** ENTRIES SHOWN follows **
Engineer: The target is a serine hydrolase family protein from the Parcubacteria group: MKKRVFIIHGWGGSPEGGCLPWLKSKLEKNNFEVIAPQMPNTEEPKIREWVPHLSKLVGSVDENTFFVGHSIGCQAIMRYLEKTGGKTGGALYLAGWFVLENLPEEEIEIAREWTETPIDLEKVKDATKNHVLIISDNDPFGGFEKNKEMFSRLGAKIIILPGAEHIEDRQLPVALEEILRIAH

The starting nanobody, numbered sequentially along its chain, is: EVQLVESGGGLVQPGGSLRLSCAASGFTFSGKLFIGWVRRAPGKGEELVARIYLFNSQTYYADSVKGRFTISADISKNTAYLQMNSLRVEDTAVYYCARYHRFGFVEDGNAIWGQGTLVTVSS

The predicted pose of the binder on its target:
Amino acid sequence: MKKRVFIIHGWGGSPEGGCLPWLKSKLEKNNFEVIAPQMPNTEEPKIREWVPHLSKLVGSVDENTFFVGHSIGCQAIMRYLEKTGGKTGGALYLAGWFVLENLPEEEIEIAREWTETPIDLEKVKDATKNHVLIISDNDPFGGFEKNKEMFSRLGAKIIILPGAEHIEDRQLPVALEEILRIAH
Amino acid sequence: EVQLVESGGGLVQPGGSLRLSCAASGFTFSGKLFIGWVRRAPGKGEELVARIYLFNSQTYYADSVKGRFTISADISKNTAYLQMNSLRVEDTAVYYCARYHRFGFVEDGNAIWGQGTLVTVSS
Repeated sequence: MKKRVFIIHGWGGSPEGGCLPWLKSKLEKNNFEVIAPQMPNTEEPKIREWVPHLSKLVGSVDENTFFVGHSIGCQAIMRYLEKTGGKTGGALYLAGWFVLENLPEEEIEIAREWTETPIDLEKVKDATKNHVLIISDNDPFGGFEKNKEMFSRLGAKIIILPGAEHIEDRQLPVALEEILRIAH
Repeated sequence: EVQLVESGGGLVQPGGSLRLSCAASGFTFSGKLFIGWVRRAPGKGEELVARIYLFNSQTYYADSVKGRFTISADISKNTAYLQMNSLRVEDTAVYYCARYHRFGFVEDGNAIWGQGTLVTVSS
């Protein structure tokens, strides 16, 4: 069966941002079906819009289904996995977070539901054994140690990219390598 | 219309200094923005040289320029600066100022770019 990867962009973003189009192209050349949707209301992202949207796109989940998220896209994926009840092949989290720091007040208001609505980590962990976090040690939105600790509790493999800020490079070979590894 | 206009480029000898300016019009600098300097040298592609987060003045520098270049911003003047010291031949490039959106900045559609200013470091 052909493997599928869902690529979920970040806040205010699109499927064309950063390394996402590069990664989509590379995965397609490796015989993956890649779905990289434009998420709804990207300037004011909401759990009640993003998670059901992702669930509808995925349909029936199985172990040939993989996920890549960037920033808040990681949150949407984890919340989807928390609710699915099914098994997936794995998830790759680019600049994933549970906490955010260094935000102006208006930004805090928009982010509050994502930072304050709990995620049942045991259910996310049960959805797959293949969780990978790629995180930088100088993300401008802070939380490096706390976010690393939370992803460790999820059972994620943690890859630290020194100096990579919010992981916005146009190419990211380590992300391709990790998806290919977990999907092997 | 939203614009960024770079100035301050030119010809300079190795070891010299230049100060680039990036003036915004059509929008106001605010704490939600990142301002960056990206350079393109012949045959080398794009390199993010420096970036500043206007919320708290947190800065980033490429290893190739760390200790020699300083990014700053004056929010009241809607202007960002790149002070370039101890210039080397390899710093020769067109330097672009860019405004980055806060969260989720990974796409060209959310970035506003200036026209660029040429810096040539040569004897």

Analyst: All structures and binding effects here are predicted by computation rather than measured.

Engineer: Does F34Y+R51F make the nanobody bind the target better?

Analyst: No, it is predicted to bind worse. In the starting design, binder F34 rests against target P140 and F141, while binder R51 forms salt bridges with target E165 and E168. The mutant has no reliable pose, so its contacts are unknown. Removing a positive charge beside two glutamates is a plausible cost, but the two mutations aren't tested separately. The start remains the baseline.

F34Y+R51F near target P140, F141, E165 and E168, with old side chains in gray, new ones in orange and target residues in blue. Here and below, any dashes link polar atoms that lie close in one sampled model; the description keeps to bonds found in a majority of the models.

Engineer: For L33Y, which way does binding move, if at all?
** End of ENTRIES SHOWN **
** ENTRIES SHOWN follows **
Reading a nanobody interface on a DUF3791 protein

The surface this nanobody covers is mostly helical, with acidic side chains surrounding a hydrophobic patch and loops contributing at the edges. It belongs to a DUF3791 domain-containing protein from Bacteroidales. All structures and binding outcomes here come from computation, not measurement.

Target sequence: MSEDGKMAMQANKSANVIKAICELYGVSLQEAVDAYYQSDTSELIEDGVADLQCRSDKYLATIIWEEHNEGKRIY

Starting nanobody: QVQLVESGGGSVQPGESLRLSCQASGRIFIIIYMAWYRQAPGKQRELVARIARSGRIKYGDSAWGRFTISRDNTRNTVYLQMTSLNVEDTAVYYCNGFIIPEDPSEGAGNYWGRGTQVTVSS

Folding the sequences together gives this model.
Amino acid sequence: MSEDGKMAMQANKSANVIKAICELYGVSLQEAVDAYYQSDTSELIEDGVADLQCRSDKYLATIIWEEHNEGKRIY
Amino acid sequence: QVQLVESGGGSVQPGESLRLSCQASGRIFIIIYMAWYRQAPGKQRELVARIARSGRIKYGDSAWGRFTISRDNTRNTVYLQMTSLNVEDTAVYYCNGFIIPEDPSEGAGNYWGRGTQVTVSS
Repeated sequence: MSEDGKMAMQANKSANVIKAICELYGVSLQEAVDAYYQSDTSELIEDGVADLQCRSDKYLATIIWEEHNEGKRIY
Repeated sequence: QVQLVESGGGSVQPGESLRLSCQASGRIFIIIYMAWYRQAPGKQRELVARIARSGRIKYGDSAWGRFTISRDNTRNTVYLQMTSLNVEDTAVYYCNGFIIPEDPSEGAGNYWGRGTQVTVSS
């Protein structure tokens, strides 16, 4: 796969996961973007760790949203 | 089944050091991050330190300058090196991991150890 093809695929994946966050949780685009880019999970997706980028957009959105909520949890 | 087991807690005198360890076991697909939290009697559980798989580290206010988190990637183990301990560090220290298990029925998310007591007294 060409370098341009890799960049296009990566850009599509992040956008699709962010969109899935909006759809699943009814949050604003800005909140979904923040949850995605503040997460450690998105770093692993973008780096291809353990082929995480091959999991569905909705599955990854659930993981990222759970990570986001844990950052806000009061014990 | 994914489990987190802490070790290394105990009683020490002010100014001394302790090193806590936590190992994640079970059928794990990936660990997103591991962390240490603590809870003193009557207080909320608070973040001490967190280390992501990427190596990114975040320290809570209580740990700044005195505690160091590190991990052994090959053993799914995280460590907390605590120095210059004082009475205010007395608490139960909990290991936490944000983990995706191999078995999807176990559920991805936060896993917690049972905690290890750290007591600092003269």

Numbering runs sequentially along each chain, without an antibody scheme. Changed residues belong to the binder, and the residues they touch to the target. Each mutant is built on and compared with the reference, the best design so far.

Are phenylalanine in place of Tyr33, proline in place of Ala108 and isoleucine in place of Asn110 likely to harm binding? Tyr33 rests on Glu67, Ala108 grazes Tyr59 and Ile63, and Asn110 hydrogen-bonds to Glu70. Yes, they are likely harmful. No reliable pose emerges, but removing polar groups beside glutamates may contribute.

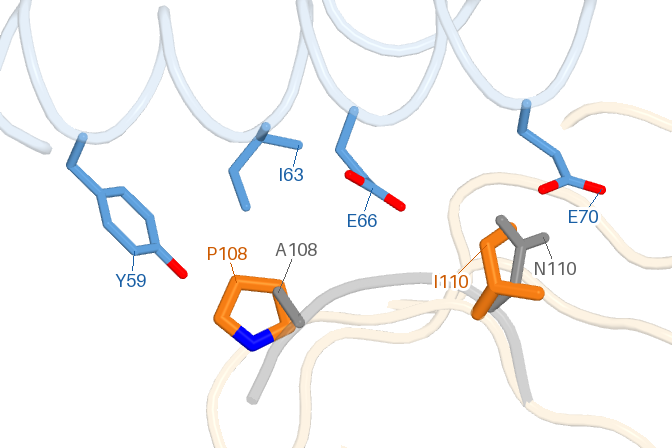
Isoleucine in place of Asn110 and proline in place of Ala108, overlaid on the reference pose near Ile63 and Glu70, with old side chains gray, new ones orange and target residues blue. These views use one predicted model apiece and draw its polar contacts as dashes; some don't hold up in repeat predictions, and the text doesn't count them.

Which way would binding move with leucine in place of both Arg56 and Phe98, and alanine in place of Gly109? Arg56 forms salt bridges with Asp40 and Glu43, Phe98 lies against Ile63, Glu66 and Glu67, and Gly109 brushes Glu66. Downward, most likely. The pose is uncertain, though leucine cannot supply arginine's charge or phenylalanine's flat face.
** End of ENTRIES SHOWN **
** ENTRIES SHOWN follows **
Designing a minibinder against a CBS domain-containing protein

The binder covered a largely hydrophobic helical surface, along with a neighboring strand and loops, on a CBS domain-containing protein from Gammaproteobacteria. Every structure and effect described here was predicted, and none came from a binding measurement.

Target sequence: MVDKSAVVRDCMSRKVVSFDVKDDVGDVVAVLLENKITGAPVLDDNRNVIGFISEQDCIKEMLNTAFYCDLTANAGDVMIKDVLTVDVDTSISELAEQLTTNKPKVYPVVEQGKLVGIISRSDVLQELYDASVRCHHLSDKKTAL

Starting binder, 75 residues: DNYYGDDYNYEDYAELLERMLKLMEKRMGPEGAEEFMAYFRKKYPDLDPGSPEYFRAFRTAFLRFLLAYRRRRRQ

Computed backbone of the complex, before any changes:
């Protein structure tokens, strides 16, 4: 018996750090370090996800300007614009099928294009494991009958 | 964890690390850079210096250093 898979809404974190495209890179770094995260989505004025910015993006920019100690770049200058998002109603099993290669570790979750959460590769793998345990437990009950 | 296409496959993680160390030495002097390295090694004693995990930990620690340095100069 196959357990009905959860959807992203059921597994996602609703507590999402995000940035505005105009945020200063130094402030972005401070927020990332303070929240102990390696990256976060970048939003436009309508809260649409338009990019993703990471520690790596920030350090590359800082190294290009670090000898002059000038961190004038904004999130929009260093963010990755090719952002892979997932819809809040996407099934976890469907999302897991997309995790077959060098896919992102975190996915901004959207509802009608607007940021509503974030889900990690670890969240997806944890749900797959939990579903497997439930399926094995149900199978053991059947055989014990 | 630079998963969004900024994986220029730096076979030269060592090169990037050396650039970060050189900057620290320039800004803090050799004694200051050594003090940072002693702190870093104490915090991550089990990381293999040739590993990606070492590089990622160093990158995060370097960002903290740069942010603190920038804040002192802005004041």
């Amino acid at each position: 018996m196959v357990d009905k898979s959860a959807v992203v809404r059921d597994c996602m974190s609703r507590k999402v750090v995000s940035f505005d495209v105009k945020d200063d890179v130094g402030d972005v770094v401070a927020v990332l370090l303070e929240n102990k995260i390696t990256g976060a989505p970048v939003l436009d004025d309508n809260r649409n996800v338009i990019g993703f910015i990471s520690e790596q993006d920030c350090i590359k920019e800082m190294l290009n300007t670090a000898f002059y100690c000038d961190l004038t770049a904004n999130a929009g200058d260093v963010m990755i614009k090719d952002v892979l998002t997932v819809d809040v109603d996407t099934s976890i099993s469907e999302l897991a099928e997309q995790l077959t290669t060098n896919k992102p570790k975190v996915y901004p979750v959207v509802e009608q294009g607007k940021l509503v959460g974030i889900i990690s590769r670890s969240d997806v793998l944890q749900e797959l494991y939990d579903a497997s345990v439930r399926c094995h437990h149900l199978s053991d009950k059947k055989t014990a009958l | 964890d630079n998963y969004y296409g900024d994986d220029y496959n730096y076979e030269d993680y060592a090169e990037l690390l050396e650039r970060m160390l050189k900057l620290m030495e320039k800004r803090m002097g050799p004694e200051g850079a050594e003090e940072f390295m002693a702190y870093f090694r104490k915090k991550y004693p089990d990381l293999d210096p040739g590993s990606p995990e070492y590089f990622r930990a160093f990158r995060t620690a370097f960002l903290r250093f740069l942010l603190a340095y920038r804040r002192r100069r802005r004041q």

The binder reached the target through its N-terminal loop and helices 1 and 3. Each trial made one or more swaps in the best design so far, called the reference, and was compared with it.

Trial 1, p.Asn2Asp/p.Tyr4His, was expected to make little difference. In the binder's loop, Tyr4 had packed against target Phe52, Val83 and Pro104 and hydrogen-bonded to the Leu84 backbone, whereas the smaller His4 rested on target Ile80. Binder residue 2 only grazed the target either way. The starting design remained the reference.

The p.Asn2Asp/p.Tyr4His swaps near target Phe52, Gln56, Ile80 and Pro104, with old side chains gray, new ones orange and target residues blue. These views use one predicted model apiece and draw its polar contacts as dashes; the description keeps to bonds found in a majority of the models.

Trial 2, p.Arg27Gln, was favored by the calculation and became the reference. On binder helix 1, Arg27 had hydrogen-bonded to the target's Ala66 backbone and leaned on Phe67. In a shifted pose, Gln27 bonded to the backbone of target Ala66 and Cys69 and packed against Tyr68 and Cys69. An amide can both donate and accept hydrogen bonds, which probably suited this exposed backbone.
** End of ENTRIES SHOWN **
ABOUT THIS TASK: The lines to extract from the data above begin with the line containing "Engineer: The target" and end with the line containing "The predicted pose". Extract them exactly, including both.

YOUR SOLUTION:
Engineer: The target is a serine hydrolase family protein from the Parcubacteria group: MKKRVFIIHGWGGSPEGGCLPWLKSKLEKNNFEVIAPQMPNTEEPKIREWVPHLSKLVGSVDENTFFVGHSIGCQAIMRYLEKTGGKTGGALYLAGWFVLENLPEEEIEIAREWTETPIDLEKVKDATKNHVLIISDNDPFGGFEKNKEMFSRLGAKIIILPGAEHIEDRQLPVALEEILRIAH

The starting nanobody, numbered sequentially along its chain, is: EVQLVESGGGLVQPGGSLRLSCAASGFTFSGKLFIGWVRRAPGKGEELVARIYLFNSQTYYADSVKGRFTISADISKNTAYLQMNSLRVEDTAVYYCARYHRFGFVEDGNAIWGQGTLVTVSS

The predicted pose of the binder on its target:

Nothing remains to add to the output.